Начальник тюрьмы, пересиливая себя и не поднимая головы, произнес: — Ну, ступайте же, господин пастор!
— А врач?
— Посмотрю, подумаю, как быть.
— Благодарю вас, господин начальник, не я один, многие будут вам благодарны.
Священник пошел через всю тюрьму, он шел, тощий, длинный, нескладный, в поношенном черном сюртуке с протертыми добела локтями, в обтрепанных черных брюках, в грубых башмаках на толстой подошве, в съехавшем набок измятом черном галстуке. Некоторые из часовых с ним здоровались, другие демонстративно отворачивались при его приближении, а потом подозрительно поглядывали ему вслед. Зато все заключенные, работающие в коридорах, смотрели на него — кланяться они не смели, — только смотрели взглядом, исполненным благодарности.

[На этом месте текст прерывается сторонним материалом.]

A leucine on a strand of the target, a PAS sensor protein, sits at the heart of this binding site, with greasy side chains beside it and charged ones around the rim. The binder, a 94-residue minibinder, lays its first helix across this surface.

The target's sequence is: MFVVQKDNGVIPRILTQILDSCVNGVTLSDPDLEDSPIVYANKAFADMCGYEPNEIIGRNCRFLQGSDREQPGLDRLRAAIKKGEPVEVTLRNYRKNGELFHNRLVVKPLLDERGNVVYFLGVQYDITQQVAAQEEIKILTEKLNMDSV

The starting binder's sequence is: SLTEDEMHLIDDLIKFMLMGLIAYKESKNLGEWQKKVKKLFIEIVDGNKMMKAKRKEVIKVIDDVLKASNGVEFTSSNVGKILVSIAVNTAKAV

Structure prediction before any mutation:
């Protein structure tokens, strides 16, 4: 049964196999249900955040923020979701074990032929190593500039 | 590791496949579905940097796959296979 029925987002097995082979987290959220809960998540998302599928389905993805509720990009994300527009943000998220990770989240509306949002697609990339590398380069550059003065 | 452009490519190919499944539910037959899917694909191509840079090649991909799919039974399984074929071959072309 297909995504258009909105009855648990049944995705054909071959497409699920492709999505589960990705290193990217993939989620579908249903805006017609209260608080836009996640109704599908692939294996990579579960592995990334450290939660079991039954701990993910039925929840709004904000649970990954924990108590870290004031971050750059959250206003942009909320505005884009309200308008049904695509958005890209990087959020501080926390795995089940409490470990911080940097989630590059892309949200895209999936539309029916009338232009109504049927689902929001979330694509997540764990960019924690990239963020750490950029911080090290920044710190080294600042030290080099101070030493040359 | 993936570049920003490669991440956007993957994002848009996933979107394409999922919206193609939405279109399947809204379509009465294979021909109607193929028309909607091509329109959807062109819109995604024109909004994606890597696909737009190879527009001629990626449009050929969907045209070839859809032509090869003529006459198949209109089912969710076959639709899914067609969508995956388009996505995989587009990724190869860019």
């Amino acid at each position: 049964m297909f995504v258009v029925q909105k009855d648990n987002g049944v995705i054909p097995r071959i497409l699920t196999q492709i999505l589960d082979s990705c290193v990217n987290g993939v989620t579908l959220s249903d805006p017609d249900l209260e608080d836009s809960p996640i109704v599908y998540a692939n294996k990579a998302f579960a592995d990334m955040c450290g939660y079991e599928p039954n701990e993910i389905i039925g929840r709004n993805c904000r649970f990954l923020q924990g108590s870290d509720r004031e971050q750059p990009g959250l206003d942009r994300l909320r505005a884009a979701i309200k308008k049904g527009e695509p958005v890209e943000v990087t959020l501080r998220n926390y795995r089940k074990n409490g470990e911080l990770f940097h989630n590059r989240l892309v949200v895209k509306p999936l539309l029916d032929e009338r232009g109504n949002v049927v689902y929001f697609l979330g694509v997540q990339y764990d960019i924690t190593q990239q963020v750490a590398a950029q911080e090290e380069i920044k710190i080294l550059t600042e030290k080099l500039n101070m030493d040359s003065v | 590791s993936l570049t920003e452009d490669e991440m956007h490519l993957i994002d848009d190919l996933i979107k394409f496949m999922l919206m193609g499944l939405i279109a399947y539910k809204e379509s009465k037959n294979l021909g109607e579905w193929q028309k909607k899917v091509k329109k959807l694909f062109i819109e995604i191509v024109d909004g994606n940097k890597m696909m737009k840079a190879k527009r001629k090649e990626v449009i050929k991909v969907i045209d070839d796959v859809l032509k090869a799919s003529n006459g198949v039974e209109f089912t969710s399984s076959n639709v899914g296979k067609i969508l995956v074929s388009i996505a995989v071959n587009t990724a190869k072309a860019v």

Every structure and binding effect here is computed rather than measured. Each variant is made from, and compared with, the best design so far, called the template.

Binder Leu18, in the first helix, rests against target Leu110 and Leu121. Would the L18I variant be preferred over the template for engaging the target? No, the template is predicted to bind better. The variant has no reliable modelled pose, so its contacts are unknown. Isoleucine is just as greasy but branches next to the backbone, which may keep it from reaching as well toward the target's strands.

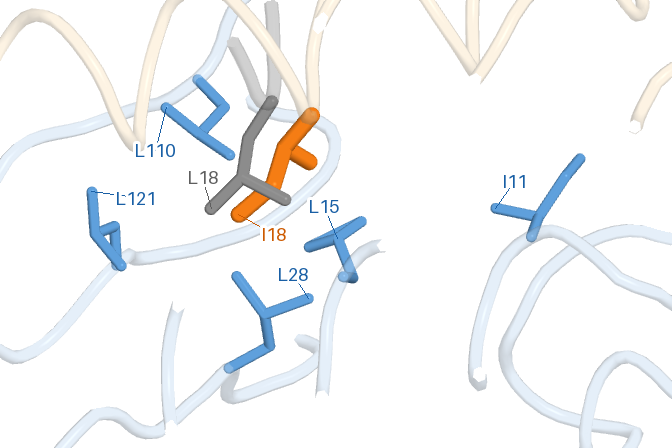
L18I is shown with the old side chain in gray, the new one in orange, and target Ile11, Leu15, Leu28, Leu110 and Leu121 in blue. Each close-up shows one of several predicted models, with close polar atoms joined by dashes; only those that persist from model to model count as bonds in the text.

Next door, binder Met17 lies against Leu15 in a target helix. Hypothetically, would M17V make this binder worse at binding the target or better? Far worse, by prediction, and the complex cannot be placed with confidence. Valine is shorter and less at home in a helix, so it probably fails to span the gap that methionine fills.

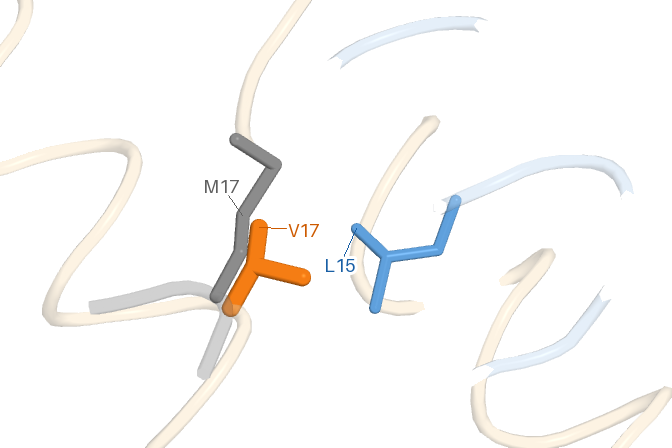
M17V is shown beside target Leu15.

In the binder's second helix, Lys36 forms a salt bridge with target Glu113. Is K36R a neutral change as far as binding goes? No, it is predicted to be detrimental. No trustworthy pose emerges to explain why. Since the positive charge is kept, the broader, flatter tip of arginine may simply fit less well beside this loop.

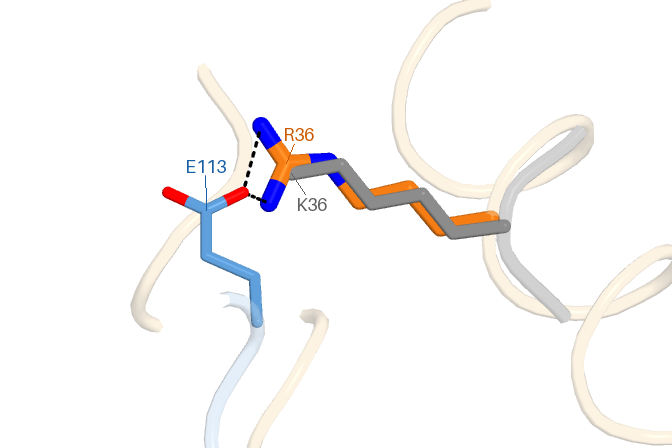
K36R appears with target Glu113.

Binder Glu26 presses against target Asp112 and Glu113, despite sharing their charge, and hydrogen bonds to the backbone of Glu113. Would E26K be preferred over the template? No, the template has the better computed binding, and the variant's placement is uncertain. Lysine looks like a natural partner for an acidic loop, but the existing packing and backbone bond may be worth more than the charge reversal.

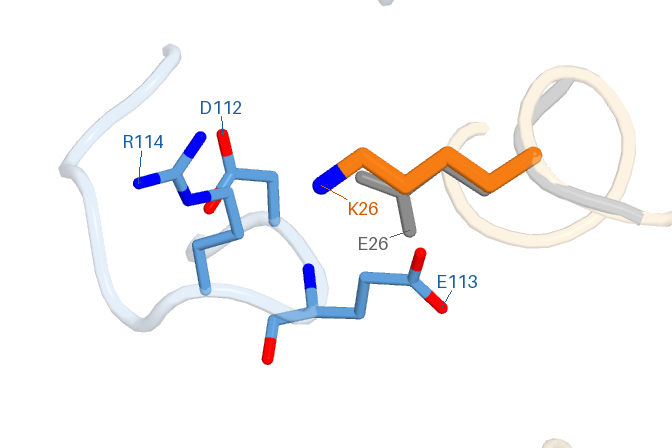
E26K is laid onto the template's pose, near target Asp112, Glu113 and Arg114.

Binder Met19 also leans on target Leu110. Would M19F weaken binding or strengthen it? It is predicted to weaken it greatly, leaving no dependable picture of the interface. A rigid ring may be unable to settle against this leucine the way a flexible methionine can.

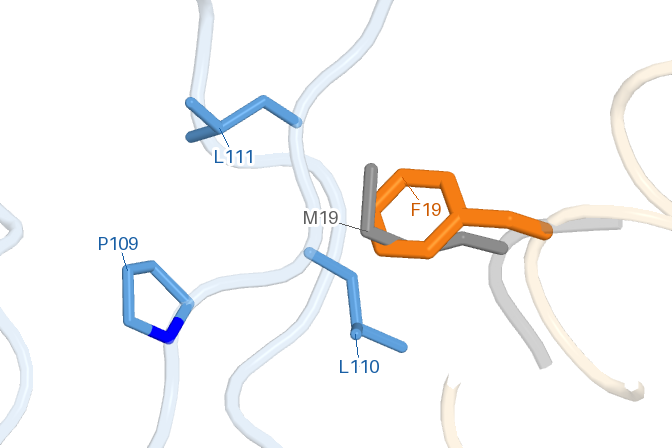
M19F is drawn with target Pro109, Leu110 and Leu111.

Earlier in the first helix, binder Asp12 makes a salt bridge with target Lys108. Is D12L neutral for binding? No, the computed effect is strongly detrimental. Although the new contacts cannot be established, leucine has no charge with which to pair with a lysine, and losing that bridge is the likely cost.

Священник проходит через множество железных дверей, по железным лестницам, держась за железные перила. Из одной камеры доносится плач, он на минуту останавливается, но, покачав головой, торопливо идет дальше. Он идет по железному подвальному коридору, справа и слева зияют распахнутые двери темных камер, карцеров, впереди, в одном из помещений, виден свет. Пастор останавливается и заглядывает туда.
В отвратительном, грязном чулане у стола сидит человек с испитым, хмурым лицом и таращит рыбьи глаза на семерых мужчин, которые стоят перед ним под охраной двух часовых, совершенно голые, жалкие, дрожащие от холода.